In another piece from the “Scheme” series, a photographic print of a man in the garb of a blue-helmeted peacekeeper looks into the imaginative field of the artwork at the raised figure of an aerial bomb. The depth performed by the work of gouache and pencil on cardboard is compelling for its inward direction of focus.
Others are not so subtle. A height of deep green reaches up to a thin layer of blue sky, wherein wisps of cloud are overwhelmed by the unrealistic stretch of terrain in an untitled composition. Next to it, Temür chose to hang “Montage 4” (1967) in which a nearly identical range of colors and forms are blocked by red-and-white boards and strung with barbed wire.

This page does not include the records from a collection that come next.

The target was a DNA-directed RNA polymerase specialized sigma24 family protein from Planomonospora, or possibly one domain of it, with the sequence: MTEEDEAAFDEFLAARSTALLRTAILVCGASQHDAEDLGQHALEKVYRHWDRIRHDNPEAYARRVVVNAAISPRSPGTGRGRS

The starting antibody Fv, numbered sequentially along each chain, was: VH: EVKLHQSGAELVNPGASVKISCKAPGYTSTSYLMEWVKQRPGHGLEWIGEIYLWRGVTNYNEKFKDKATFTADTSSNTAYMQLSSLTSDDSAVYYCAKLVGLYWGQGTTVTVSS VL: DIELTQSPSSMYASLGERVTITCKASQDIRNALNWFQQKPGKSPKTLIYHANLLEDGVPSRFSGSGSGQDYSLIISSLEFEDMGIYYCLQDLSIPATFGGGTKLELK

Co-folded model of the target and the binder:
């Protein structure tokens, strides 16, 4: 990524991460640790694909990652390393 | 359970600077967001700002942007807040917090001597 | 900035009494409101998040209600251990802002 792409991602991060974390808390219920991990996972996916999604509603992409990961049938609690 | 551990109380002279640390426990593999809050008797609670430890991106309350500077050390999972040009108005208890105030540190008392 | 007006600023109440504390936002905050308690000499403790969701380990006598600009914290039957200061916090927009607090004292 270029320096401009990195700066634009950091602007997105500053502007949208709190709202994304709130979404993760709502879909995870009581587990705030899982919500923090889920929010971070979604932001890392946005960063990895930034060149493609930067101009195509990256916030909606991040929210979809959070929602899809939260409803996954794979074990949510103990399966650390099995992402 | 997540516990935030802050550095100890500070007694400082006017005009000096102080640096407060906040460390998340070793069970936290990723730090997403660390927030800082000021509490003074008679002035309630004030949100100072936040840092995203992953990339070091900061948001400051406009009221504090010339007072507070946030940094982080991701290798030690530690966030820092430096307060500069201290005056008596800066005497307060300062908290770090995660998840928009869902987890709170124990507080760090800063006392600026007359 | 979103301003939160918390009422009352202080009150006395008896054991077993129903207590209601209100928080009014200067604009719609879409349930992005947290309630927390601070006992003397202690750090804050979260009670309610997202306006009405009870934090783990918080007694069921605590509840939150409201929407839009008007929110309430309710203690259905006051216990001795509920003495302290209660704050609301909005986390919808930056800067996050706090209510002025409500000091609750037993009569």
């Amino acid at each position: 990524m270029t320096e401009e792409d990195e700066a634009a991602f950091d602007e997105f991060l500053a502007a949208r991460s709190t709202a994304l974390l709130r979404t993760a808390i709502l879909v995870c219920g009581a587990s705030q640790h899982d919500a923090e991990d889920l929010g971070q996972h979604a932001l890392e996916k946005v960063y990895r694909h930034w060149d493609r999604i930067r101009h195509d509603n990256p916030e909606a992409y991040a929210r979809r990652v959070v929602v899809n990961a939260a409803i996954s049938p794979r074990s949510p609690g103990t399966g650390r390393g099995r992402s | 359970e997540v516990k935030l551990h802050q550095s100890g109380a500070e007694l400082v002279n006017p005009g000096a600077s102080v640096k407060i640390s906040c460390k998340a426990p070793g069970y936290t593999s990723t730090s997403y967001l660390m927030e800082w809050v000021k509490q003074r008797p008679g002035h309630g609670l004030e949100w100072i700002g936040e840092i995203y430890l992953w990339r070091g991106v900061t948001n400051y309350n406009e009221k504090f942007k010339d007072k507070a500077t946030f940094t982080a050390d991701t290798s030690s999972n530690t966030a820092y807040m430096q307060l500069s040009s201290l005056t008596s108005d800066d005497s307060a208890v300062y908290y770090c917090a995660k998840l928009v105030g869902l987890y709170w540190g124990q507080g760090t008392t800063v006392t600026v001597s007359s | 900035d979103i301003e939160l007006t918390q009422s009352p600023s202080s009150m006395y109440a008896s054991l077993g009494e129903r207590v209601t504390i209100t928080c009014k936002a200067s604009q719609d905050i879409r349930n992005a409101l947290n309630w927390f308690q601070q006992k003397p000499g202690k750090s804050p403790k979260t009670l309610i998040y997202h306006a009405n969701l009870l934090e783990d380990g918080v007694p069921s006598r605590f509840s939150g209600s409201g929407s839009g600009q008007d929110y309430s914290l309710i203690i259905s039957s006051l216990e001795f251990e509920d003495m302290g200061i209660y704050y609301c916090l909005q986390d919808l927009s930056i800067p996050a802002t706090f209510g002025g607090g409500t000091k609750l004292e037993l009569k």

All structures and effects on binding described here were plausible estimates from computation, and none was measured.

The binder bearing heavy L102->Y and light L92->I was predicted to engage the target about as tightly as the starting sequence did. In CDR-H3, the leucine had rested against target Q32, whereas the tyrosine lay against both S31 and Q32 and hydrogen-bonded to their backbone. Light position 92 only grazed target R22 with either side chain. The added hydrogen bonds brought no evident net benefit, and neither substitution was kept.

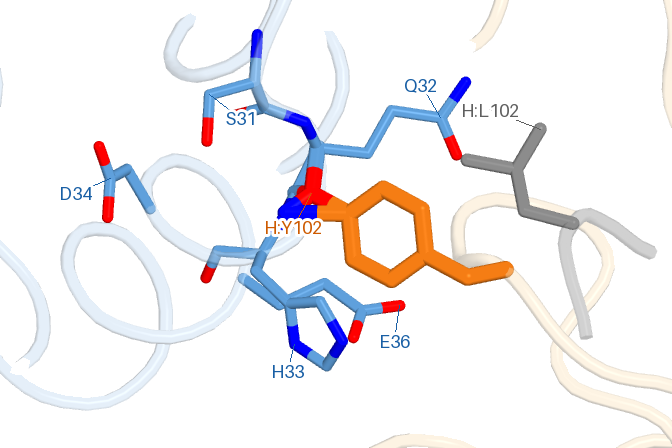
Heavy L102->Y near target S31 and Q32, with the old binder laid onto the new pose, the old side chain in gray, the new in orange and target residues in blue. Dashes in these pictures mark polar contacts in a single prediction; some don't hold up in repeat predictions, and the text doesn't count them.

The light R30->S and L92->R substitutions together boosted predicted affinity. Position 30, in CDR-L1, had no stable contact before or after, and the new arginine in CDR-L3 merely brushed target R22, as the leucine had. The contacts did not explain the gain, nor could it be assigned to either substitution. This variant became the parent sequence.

His initial montage work, enumerated as “M1,” is a triptych, painted with cellulose into a cold metal sheet of crosshatched, bolted paneling. The two that followed that series adapt camouflage netting, obscuring their title, seen in yellow lettering, “M2,” and “M3,” at their core. These works, and others, were drawn in the “Notebook” (1965). Its pages were filmed for the show.
Leafing through the artist studies, drafted in Paris, the contents of his psyche are projected in a clear, organized fashion, straight from the SALT archives where much of the artist’s work has been preserved since gaining well-deserved attention following the more alternative currents of contemporary art appreciation in Turkey.
His masterwork is a collage he made in Istanbul with print and cellulose paint on paper. “The Dream of Neo-Classicism” (1975) has the ingenuity of Giorgio de Chirico, but is incomparable in its filmic poise. The figure at the top is also in “Appearance IV” (1973), from Italy, and reappears in the nine-piece sculpture, “Soldier” (1976), which was reinterpreted in 2013.